Nine-year-olds with no knowledge whatsoever of any of the six "Star Wars" movies may find the movie version of "Eragon" the most original fantasy movie they've seen. Since it's impossible to imagine such 9-year-olds anywhere in the known universe, one can assume that what will draw them to "Eragon" are the popular Christopher Paolini novels on which they're based.
Whatever their reasons for seeing the movie, kids can at best expect to find a barely serviceable replication of the story of how the title character - a terminally callow farm boy (Ed Speleers) - is called upon to become a Dragon Rider, heir to a once-proud, all-but-eviscerated fraternity of high-flying knights defending peace and freedom.
It takes awhile (though not as long as one might suppose) for such commitment to find our hero - who, to be honest, comes across through most of the movie as a well-meaning, gilt-edged meathead. He must first trip over a sapphire "stone" swiped by a fugitive princess (Sienna Guillory) from a malevolent dark-clothed ruler (John Malkovich).
The "stone," of course, turns out to be a dragon's egg whose occupant grows to full size after one flight above the clouds. (She comes back to Earth talking exactly like Rachel Weisz.) The ruler sics ogres and a wizard (Robert Carlyle) on Eragon, whose kindly uncle is murdered.

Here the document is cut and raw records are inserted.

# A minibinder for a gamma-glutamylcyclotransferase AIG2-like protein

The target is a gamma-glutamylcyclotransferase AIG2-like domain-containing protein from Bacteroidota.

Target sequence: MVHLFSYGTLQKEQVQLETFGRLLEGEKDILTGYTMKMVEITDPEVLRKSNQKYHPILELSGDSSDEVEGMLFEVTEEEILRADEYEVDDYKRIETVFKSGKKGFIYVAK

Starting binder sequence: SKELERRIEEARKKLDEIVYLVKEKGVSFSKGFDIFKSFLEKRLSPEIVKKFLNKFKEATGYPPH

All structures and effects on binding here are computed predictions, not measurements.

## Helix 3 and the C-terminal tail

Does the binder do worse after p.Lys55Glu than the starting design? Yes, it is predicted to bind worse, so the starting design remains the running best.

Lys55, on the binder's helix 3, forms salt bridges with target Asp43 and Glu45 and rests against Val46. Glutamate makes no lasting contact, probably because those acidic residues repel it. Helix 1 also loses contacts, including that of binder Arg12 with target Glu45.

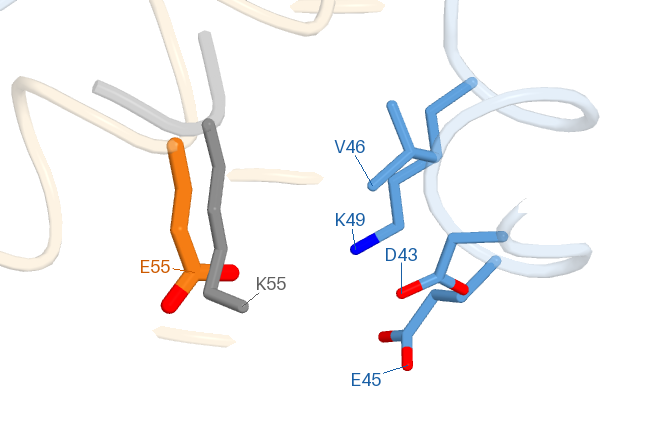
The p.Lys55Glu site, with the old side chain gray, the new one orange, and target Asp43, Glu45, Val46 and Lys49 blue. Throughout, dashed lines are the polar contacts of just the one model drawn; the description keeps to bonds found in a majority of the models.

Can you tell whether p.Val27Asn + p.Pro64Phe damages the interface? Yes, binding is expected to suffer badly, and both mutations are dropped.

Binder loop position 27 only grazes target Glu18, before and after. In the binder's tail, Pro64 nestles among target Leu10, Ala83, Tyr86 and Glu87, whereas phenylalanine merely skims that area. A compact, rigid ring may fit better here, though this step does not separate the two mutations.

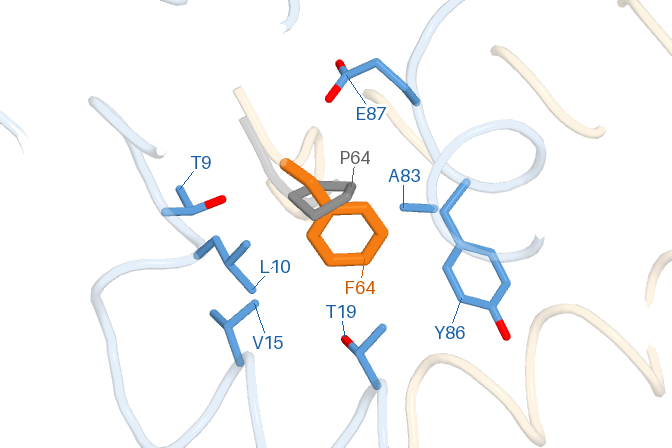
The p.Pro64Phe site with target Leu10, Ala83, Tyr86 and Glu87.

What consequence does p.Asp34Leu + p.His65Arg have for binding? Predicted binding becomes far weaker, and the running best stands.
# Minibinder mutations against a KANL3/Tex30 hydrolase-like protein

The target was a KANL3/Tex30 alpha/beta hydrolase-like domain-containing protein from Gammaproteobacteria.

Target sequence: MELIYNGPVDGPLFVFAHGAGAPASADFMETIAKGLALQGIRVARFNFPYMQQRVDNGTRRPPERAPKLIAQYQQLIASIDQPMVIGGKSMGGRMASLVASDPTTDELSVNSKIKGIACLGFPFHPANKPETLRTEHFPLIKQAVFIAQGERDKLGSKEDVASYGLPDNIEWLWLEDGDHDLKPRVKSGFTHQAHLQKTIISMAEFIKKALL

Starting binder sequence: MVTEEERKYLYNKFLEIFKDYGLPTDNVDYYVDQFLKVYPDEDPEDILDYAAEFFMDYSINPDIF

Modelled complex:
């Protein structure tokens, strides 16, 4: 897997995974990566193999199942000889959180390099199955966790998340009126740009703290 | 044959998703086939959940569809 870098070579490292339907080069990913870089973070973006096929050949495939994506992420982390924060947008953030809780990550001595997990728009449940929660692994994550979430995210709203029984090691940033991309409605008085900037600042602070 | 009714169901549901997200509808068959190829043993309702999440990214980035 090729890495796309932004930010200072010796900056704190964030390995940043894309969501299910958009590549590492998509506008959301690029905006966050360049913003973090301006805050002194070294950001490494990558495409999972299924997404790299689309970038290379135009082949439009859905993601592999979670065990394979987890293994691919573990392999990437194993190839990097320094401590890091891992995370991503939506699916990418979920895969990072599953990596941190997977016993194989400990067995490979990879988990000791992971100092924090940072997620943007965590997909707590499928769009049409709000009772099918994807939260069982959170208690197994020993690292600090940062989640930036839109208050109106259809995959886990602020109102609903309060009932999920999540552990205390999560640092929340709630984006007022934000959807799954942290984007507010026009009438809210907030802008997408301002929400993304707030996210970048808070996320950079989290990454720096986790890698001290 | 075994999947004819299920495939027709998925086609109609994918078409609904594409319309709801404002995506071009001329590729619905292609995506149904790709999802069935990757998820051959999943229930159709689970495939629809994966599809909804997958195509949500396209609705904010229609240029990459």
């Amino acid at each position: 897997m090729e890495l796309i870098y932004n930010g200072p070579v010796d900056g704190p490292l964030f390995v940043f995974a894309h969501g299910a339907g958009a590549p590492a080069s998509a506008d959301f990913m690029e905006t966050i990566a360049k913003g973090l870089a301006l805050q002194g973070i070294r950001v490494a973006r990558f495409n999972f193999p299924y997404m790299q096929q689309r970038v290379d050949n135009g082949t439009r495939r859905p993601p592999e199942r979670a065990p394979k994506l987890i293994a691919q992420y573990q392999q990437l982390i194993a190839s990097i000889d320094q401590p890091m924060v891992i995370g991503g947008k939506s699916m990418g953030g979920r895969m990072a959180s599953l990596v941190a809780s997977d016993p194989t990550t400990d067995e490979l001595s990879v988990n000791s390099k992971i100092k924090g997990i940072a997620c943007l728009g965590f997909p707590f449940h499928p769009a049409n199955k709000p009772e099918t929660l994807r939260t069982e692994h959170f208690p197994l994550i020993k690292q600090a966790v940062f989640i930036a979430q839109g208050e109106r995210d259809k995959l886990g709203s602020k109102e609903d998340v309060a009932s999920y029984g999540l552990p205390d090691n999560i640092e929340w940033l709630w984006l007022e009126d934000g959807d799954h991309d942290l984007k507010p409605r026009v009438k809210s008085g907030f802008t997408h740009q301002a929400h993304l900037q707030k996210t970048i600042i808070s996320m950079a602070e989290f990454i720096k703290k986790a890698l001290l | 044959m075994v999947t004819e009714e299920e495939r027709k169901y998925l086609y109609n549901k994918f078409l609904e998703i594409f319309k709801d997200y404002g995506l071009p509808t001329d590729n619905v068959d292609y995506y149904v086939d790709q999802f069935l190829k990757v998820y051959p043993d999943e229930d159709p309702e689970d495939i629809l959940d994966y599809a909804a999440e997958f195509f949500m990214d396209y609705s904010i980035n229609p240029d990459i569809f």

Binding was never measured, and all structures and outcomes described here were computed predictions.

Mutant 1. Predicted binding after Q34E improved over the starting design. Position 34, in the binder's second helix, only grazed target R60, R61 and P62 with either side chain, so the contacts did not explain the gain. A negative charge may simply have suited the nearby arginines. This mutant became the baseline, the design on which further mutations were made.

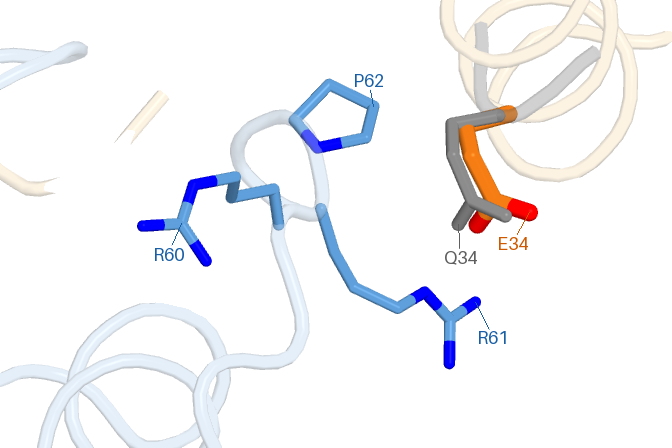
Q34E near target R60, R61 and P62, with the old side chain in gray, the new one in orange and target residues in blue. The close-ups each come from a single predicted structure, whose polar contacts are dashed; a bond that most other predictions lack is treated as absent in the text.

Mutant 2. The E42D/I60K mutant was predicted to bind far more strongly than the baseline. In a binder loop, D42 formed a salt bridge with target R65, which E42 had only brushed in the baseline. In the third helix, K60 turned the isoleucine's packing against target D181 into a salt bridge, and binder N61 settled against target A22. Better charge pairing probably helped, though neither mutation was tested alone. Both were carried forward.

The kid reluctantly runs off with a seedy-but-wise old vagrant named Brom (Jeremy Irons), who turns out to know a lot about dragons and swordsmanship. The only thing missing from all this is The Force, though there are a lot of magic words flying around and melting things.
Not even the computer-generated dragon is all that original for those who remember (there must be some) 1996's "DragonHeart." Still, the fact that director Stefen Fangmeier's background is in visual effects and digital projection ensures a handsome-looking dragon and lots of swooping and dipping in the skies. After awhile, though, it occurs even to those who don't play video games that they might find similar thrills in front of the set.
With most of the work going into the tech stuff, the actors seem left pretty much on their own.
Irons assumes the once-mighty mentor routine with assurance and grace, and Carlyle bares his fangs with admirable restraint.